In 1912, Fitzgibbon donated most of his annual salary to purchase the trophy. For the first 30 years, the cup was dominated by UCC and UCD, with UCG winning occasionally. Queen's University Belfast first took part in 1946, and won their only title in 1953.

The popularity of the championship grew, and, in the 1960s and 1970s three more colleges entered: Trinity College, Dublin, UU Coleraine and NUI Maynooth. In the late 1980s, all teams in Division One of the Higher Education League were admitted. Since participation in the event expanded, in the 1990s, several newer third level institutions from Limerick and Waterford entered and soon dominated the competition. Waterford IT won the title four times in six years, but UCC are the leaders in the roll of honour, with 39 titles.

==Gaelic football==

===Sigerson Cup===

In 1911, the Sigerson Cup was first presented by George Sigerson to foster unity amongst the constituent colleges of the National Universities of Ireland, which was won for the first time by UCD. The competition has since broadened its membership with teams representing a larger number of universities and colleges.

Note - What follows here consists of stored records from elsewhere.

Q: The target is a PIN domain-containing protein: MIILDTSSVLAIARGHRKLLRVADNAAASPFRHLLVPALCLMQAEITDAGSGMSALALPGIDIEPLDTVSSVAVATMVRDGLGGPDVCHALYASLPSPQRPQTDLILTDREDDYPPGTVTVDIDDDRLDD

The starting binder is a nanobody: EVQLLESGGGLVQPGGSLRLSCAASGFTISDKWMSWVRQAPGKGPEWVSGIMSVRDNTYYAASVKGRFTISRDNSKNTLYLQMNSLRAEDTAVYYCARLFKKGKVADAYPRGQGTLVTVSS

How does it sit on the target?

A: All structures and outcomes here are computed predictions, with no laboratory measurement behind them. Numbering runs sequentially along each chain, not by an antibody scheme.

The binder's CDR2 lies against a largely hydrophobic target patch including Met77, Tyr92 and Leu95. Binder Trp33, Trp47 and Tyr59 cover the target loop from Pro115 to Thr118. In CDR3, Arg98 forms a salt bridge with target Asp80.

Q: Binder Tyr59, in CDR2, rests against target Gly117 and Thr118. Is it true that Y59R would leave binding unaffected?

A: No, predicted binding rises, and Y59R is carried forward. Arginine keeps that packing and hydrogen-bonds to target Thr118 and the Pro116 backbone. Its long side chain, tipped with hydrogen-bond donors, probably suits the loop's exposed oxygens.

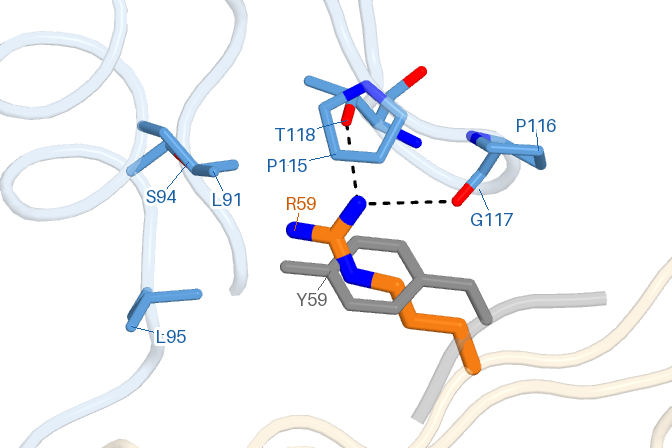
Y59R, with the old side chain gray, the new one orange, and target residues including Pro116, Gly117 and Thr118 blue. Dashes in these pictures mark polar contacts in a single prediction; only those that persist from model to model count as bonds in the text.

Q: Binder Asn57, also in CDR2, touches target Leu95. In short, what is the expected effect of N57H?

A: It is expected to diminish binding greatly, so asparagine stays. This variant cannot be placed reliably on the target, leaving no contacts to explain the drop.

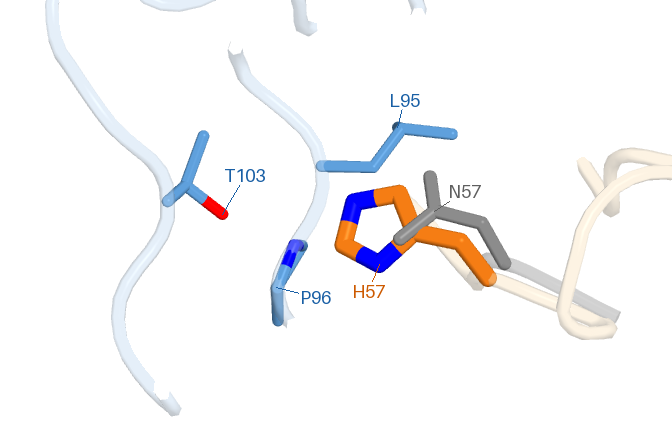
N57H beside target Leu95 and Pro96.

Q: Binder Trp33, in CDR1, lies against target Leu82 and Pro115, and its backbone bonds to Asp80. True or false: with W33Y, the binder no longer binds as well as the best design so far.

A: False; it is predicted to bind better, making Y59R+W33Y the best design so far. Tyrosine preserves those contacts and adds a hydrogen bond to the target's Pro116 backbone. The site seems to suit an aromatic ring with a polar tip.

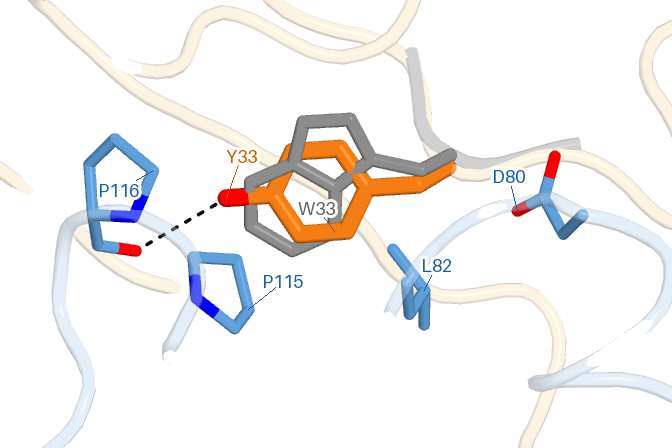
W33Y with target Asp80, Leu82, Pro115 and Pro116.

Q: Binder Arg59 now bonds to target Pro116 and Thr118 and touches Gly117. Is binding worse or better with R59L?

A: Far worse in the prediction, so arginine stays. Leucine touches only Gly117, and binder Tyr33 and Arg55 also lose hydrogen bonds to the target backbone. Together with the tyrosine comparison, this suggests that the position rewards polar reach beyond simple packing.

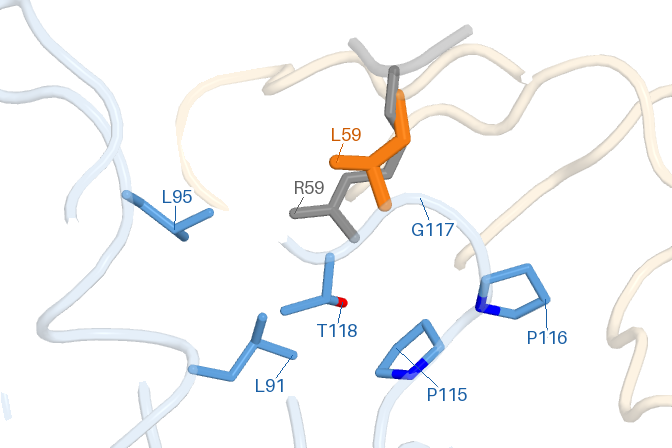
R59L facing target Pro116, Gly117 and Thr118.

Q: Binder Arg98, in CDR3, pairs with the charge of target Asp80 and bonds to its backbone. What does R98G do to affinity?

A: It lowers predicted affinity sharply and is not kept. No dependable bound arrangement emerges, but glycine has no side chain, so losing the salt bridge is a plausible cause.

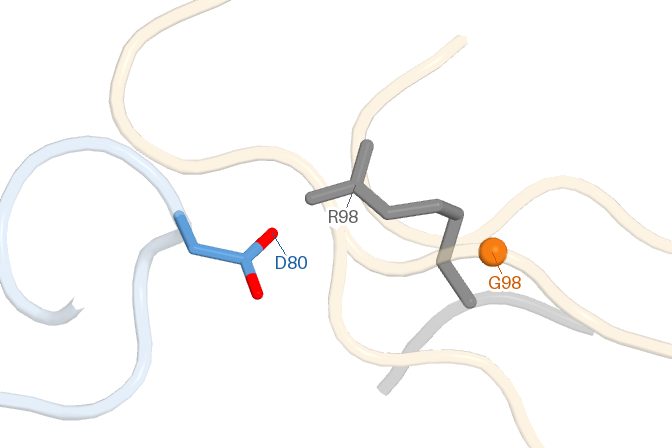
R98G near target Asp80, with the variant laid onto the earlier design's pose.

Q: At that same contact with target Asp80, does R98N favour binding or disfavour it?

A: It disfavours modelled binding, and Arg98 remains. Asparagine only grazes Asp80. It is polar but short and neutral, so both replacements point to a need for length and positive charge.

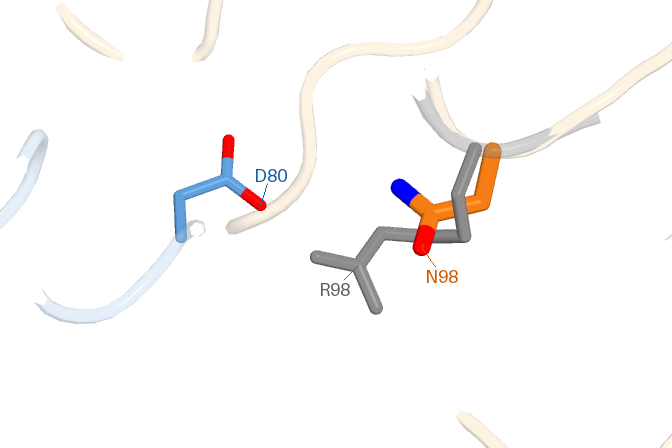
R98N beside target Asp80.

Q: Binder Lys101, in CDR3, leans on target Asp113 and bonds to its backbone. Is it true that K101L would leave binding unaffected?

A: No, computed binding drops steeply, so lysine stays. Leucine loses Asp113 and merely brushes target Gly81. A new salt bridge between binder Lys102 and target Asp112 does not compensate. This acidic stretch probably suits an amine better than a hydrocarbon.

==Gaelic games in British universities==

===Gaelic football===

Gaelic football has been organised at universities across Britain, with the inaugural men's championship in 1990/91 and ladies' championship in 1997/98. Men's Gaelic football has been recognised by British Universities and Colleges Sport since 2003. The competitions have traditionally been dominated by universities with big Irish student populations, including Liverpool John Moores University, Liverpool Hope University, and St Mary's University, Twickenham.

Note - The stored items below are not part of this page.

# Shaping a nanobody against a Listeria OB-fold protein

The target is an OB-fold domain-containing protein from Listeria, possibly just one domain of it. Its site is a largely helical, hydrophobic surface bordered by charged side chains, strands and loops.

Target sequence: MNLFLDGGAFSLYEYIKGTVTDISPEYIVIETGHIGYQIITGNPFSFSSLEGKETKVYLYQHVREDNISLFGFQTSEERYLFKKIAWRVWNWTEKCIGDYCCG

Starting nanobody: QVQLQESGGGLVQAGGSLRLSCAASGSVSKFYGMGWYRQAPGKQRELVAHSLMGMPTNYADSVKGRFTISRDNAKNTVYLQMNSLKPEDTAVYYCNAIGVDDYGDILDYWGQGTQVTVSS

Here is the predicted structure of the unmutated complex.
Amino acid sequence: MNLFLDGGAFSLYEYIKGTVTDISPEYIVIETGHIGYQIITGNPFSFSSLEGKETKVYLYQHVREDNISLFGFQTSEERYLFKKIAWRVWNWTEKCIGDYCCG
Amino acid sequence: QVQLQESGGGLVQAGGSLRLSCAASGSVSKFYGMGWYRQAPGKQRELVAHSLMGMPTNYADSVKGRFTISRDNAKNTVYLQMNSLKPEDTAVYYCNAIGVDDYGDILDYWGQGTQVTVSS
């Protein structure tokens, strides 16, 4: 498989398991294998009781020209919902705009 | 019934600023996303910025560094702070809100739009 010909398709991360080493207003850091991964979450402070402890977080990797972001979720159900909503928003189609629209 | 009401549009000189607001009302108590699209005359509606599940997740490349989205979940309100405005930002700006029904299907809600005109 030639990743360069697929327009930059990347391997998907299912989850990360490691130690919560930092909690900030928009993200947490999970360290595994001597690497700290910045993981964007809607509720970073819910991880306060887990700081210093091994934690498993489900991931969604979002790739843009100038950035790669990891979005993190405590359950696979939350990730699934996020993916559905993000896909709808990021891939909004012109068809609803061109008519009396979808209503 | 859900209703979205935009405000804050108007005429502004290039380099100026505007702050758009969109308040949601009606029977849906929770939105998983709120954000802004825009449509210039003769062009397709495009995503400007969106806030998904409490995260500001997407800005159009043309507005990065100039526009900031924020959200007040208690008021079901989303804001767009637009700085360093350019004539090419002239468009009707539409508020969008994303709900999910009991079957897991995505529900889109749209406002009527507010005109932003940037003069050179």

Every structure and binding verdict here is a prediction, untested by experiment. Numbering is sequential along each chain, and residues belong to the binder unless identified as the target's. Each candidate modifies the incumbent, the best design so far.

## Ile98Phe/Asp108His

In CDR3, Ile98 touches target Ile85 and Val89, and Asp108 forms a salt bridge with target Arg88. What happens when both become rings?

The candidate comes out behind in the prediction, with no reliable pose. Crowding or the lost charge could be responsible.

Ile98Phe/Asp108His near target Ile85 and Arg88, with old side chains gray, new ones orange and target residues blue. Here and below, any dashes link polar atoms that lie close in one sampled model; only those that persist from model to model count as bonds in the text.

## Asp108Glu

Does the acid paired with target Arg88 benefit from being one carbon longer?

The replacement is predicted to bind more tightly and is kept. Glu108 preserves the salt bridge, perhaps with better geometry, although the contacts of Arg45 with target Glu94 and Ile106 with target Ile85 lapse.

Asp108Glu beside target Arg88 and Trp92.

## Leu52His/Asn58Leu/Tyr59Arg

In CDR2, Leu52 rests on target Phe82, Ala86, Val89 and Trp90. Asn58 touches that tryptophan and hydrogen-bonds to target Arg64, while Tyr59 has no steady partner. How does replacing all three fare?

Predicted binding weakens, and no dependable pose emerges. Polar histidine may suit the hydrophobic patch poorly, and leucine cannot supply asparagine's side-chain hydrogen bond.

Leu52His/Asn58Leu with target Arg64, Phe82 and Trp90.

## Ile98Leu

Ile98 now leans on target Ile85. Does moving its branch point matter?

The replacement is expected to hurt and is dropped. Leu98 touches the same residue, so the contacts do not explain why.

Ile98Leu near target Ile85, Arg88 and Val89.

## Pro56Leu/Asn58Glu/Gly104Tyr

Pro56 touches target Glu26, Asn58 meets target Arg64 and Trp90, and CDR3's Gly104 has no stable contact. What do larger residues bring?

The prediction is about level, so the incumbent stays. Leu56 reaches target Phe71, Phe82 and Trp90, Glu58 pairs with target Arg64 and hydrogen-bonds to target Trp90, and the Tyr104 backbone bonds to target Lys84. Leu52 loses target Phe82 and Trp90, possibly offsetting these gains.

The winners of the men's Division 1 Championship formerly qualified for the semi-finals of the Trench Cup, with St Mary's winning the competition in 2004. Currently, British university teams compete in the Corn na Mac Léinn, with Liverpool Hope winning back-to-back trophies in 2018 and 2019, and a combined Liverpool John Moores-Edge Hill University team winning the competition in 2020, 2022, and 2026.

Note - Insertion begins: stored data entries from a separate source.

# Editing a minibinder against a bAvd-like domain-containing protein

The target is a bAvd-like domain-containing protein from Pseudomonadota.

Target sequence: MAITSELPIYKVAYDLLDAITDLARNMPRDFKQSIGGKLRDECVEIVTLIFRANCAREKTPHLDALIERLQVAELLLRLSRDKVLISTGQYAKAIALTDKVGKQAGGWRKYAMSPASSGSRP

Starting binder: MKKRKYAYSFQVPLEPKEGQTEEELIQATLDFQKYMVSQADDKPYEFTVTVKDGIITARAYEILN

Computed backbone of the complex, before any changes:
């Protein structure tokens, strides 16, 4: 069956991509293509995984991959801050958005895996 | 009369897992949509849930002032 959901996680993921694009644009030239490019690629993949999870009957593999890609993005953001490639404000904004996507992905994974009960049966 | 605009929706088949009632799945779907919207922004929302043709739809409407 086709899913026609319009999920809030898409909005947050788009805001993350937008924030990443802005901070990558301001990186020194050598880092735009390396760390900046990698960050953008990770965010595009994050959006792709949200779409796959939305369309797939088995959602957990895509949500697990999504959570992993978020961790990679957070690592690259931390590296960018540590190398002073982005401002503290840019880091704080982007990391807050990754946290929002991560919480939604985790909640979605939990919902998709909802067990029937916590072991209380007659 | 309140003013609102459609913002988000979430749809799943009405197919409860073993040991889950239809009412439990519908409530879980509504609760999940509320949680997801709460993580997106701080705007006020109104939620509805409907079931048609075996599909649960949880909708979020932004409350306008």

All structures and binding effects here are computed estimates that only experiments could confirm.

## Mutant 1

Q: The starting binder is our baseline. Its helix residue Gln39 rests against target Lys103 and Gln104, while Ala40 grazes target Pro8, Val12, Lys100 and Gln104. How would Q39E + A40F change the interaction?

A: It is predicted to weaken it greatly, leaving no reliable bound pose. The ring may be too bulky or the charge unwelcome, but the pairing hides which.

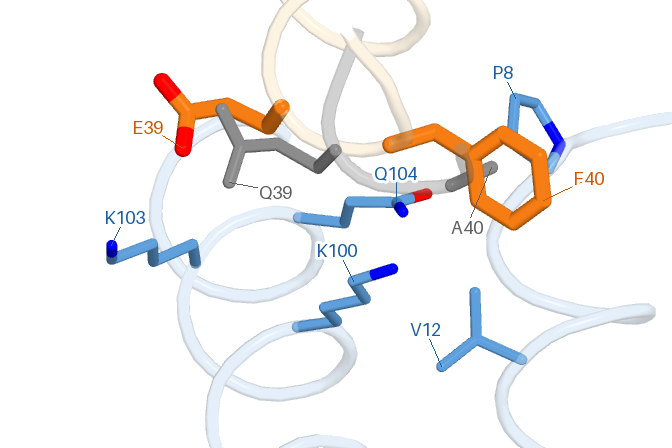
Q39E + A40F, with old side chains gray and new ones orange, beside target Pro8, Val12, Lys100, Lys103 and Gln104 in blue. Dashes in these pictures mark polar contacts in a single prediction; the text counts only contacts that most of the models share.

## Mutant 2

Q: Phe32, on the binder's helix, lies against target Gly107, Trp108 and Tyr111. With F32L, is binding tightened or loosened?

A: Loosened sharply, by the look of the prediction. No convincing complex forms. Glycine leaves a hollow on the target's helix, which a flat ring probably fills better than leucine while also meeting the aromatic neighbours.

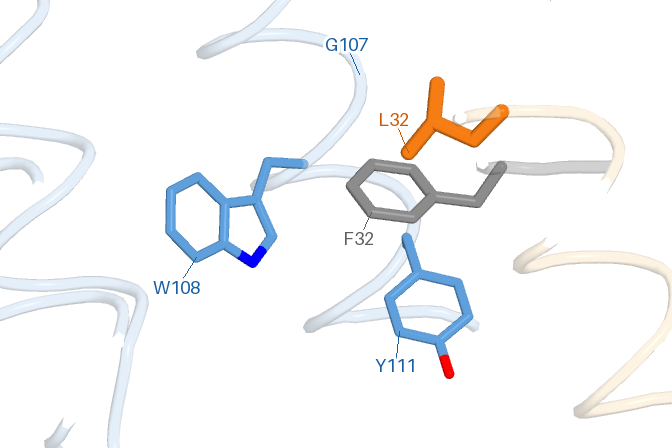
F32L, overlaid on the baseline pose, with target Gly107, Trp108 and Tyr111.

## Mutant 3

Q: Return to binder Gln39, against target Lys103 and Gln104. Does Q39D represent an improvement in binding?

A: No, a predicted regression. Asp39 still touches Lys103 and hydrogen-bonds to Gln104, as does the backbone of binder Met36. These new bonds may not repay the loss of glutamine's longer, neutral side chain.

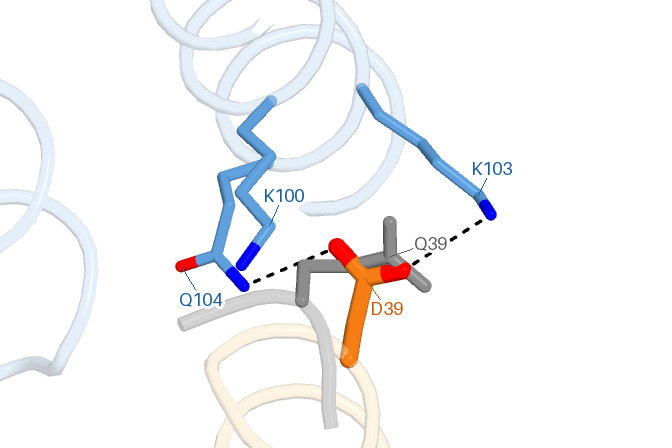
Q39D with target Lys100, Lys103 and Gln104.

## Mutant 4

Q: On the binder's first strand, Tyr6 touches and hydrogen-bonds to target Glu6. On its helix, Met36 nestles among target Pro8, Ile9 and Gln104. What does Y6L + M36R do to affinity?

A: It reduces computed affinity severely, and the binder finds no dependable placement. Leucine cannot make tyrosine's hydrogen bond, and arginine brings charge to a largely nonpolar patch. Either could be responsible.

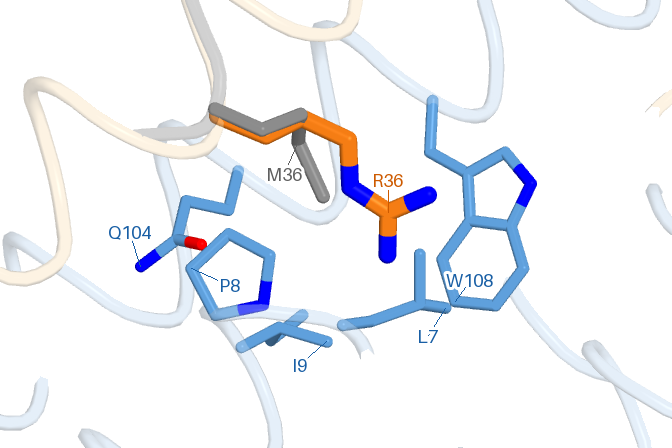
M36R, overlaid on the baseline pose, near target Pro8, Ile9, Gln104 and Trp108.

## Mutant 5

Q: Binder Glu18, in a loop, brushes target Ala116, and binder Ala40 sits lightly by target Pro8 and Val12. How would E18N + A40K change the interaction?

Between 2001 and 2009, the ladies' Division 1 Championship winners entered the Lynch Cup. A reorganisation of HEC competitions in the 2009/10 season saw British teams moved to competing in different Irish competitions each year. In 2026, Coventry University became the first British winners of an Irish HEC competition with victory over a DCU Dóchas Éireann team in the Lagan Cup.

===Hurling===

Hurling - although at a smaller level - is also growing the UK. Nine teams took part in the most recent British University Hurling Championship. A select team has previously played annually against the Scottish Universities Shinty team.